If however you are dealing with an inverse time curve, then the incident energy in general INCREASES as the fault current decreases. Some of the very, very mild ANSI trip curves will flip this relationship and the incident energy will DECREASE as fault current decreases but that's not the typical case, especially with every molded or insulated case breaker on the marker. This really only happens with very low time dial settings on very mildly inverse curves in protection relays.

This causes a very interesting pattern to develop when you think about it. Every time we go through a transformer, everything kind of "resets" and we have to pay attention to the incident energy downstream of the transformer up to the first breaker. This breaker then sets up a "zone" downstream of it where for all practical purposes the incident energy is either fixed (and low) for a long distance if we are in the instantaneous trip "zone" or gradually increasing if we are in the inverse time zone, until we hit either another breaker (which MAY change this) or the 2 second rule which means after that point unless we hit a transformer, incident energy is fixed from that point outward. These various "zones" are predictable in terms of their location and if we also consider that we're not issuing PPE with a continuous rating but rather discrete PPE "levels" (which probably don't match the ones used in the 70E tables), this also makes the "zones" even more discrete...we only care when we change PPE "levels".

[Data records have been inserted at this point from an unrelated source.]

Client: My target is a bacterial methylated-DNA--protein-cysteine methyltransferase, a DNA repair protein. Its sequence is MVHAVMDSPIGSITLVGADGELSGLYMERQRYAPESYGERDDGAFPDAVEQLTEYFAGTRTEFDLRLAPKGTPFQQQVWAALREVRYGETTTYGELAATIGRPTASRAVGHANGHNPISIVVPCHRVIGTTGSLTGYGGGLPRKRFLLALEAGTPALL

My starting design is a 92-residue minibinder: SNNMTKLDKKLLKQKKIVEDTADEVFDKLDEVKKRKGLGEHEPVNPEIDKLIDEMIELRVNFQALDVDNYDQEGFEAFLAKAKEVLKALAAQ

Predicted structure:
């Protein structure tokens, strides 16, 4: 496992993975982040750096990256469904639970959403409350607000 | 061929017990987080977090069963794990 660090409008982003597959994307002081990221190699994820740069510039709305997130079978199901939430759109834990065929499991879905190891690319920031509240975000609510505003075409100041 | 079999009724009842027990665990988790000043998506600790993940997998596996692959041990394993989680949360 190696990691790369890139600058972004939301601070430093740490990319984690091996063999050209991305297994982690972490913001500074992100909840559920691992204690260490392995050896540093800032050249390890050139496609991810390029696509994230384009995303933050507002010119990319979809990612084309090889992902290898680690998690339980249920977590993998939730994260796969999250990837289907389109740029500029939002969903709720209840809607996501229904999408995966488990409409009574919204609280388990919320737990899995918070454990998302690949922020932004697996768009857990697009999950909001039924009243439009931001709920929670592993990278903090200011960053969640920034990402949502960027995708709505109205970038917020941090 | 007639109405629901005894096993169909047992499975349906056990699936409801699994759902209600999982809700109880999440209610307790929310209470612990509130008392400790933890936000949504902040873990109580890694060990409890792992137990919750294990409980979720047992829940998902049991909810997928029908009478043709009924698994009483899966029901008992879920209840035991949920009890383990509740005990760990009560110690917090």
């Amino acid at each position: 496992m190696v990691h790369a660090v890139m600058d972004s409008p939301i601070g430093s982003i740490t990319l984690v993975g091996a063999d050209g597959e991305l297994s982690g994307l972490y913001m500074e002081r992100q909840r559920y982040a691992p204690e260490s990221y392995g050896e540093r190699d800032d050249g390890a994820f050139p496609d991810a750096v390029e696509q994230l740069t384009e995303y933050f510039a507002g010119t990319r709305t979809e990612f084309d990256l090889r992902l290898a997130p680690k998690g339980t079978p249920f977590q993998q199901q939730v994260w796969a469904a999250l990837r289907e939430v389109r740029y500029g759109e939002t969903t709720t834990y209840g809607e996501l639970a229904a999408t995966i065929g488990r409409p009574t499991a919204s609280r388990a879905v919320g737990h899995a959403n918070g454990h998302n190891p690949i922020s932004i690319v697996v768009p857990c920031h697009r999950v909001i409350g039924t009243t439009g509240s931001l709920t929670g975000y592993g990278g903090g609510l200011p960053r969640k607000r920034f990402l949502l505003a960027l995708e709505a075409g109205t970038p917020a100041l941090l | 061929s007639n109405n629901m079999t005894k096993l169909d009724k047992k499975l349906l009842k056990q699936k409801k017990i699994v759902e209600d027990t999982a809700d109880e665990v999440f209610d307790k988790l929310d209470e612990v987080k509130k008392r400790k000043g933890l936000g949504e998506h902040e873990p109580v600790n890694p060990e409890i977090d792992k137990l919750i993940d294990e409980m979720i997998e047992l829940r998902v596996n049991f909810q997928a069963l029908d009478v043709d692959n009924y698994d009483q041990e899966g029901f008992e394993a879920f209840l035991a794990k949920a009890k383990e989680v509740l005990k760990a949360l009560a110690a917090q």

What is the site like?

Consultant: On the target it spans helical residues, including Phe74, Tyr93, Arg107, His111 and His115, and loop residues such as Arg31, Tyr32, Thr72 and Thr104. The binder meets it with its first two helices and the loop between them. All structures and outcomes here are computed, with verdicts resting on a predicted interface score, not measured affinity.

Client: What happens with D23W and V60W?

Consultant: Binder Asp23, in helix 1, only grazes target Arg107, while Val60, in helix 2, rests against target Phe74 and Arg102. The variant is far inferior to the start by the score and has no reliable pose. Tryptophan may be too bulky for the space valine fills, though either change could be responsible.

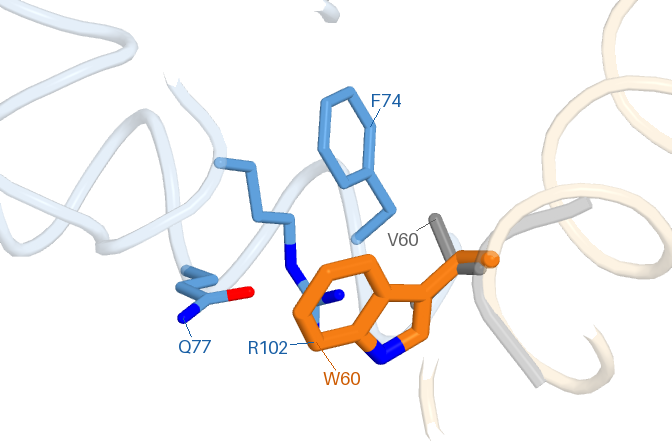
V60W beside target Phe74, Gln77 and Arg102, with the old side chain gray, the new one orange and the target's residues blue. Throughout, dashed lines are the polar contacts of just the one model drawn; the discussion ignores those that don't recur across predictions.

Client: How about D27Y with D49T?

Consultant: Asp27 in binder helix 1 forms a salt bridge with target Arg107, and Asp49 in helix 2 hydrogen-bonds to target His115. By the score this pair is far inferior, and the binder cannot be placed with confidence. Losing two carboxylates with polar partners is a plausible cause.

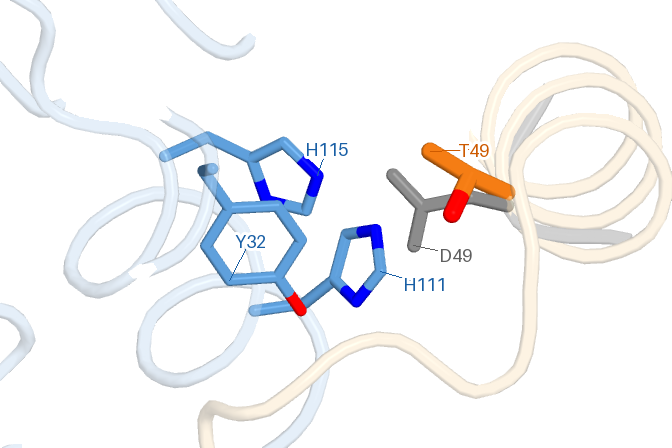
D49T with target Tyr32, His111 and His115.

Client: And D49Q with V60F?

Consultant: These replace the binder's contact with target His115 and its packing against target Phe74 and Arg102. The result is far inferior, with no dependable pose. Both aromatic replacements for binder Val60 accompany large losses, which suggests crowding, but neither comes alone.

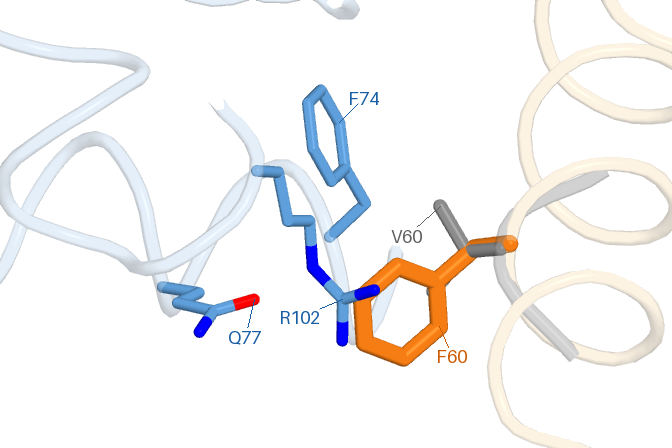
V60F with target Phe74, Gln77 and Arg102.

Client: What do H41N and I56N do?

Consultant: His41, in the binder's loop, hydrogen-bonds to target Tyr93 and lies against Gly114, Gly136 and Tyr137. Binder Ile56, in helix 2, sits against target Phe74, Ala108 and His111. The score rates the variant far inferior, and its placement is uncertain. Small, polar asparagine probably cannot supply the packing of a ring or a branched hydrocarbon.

Once you recognize this, we really only have to look at say an infinite bus, a transformer, a long length of cable (pick something reasonable such as 1,000 feet), and the most inductive load that the breaker can handle (typically a motor load) without causing nuisance tripping (look closely at the TCC). You can actually calculate this without the transformer and only the breaker details but I'm describing something practical you can do in SKM/ETAP/Easypower. Now the boundaries we have to be concerned with are the instantaneous/short term transition, the short term/long term transition, and the long term/2 second rule transition. Whatever these fault currents are determines the various extremes that are possible in terms of incident energy from the circuit breaker and if we look at the maximum of each of these "points", these are the true MAXIMUM incident energy values that would ever be possible through a given breaker, regardless of what the upstream feed is. Or you can resolve these other ways such as by picking large steel conduit lengths and using a rule such as "less than 1,000 feet of conduit"...whatever you use to set boundaries. And if you also look at maximums across different breaker sizes, manufacturers, etc., you can develop a rule for say 50 A molded case breakers (generic) with any load and up to 1,000 feet of cable. Then you can quickly ignore modelling huge parts of the plant.

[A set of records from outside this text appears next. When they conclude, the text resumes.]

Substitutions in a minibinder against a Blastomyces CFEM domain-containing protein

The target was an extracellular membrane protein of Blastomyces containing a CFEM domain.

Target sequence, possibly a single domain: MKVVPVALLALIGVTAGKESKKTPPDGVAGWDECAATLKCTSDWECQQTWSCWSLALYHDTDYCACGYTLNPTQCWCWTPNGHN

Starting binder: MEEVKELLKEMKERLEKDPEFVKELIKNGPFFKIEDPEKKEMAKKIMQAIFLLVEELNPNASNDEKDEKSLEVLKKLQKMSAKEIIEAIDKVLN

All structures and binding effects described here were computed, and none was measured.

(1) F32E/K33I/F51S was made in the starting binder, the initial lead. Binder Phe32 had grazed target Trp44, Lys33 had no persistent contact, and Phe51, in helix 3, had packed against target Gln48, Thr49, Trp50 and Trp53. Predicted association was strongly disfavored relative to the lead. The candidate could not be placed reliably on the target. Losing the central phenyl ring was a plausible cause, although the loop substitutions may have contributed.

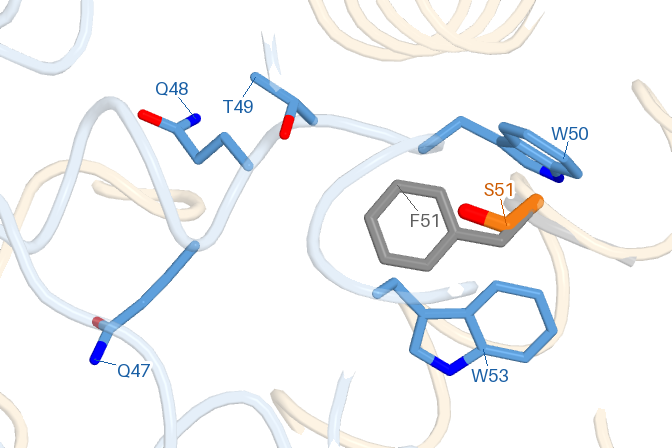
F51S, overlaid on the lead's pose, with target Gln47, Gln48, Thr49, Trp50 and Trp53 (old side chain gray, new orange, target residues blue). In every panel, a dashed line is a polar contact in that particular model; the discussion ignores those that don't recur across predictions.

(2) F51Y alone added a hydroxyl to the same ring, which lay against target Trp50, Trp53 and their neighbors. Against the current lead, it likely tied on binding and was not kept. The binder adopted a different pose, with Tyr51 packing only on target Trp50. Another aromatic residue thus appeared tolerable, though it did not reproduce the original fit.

This is actually done in utilities. With hundreds of miles of overhead lines, it is physically impractical/impossible to model every single transformer or pole in the system. Utilities don't even try this...they have maps of their service area marked out in various PPE "zones" so that say within 1 mile of a particular substation is one PPE category but it is a different one for miles 2-10 and another rating for anything over 10 miles away.

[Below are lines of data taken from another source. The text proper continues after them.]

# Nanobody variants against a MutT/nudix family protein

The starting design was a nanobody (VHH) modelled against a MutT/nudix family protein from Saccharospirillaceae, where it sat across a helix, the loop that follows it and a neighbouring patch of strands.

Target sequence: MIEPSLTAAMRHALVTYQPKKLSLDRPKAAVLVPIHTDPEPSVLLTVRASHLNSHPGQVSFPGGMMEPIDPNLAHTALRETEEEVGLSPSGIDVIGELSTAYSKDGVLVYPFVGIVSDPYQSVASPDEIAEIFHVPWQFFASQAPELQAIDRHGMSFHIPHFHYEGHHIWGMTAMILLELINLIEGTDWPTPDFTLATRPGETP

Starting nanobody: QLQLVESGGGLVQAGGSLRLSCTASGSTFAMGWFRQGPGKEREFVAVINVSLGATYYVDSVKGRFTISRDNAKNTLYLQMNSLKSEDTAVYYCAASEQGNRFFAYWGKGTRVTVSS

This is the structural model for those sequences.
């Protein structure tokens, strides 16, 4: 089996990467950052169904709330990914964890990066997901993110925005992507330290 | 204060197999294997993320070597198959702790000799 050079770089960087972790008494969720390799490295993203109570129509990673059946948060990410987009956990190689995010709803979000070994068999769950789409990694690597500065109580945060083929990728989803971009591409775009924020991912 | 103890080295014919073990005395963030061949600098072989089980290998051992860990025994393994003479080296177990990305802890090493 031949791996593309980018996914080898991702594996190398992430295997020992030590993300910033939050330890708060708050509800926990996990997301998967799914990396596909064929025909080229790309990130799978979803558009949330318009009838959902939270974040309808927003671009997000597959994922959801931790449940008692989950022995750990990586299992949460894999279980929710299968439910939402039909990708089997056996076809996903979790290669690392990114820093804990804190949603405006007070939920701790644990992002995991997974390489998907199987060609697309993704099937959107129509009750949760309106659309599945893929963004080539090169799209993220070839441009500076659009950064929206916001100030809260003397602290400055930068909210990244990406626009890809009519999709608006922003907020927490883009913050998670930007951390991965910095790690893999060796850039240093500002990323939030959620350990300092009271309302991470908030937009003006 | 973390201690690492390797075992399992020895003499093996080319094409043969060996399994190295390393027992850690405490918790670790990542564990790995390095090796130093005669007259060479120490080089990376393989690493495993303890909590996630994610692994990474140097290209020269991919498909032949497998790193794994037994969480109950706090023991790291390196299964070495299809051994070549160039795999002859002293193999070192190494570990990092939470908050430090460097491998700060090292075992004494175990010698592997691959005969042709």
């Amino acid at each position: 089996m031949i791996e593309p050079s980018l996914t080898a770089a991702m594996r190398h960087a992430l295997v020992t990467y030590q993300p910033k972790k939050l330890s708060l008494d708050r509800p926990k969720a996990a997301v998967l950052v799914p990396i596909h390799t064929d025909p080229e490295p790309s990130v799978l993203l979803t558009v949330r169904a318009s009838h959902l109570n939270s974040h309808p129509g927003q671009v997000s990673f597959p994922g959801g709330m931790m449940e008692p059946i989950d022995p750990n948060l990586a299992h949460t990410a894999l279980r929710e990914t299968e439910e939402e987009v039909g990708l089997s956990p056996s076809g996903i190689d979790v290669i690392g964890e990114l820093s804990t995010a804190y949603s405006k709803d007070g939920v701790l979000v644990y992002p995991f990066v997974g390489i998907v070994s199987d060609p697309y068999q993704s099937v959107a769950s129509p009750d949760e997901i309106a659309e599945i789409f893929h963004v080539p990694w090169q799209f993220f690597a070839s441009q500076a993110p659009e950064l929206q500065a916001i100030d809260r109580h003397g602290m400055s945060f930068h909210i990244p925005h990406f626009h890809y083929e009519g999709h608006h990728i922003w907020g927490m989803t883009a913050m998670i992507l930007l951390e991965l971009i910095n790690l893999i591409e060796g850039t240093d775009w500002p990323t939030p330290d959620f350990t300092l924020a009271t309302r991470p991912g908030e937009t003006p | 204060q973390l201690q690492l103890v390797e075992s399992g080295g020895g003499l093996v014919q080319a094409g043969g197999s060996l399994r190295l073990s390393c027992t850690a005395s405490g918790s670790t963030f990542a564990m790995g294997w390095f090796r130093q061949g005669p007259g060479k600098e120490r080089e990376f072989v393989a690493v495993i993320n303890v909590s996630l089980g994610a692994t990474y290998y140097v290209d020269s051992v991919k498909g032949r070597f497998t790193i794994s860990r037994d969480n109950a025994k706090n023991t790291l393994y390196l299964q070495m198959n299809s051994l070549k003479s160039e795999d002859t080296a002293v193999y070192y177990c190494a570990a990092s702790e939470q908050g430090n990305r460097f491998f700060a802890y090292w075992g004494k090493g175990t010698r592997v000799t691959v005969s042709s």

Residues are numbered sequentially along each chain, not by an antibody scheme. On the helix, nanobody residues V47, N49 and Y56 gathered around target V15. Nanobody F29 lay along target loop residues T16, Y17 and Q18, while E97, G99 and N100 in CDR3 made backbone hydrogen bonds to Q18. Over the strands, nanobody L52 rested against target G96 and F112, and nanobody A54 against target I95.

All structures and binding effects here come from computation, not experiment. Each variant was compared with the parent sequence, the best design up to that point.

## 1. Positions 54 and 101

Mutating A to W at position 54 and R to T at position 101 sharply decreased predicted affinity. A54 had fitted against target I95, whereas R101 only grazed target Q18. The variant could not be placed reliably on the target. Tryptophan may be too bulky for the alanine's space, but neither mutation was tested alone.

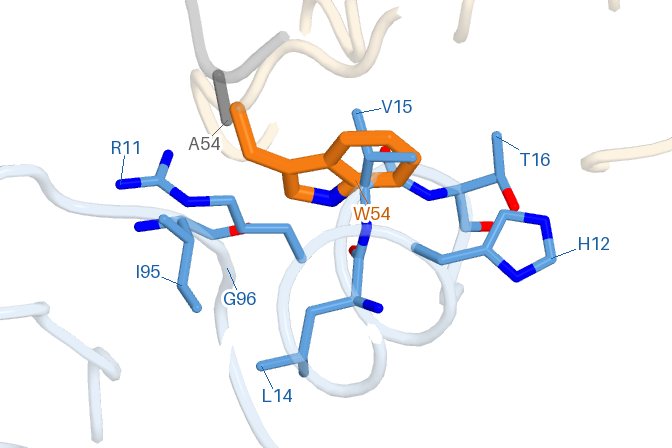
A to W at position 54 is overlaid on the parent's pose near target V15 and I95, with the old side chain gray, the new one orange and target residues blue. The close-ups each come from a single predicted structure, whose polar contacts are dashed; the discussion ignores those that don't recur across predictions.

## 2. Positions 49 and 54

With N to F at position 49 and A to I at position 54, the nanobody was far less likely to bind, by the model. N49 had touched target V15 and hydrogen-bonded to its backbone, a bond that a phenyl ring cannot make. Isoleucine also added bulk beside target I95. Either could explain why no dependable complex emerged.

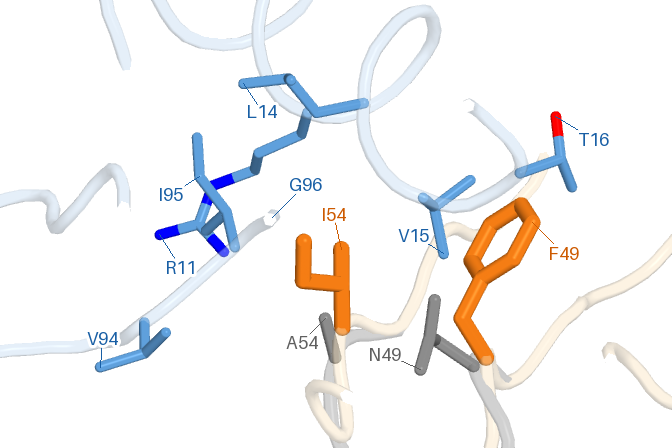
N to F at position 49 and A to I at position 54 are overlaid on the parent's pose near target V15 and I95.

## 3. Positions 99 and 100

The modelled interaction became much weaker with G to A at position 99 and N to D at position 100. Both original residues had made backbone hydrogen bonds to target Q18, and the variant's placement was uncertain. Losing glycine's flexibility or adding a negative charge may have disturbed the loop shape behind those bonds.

I was working towards some of the same kind of thing for a mine. They had about 150 substations that are basically constantly moving (every substation moves roughly every 6 months) in the mine area as the mine moved at roughly 25 acres per month. And that's the slow stuff..at the active face the equipment moved about every 3-4 days. Keeping/updating arc flash models in this environment is a joke. So it's simply not possible to model in the same way as recommended in say IEEE 1584.1. Instead you have to model general regions, zones, areas, and equipment types, making everything discrete according to PPE levels.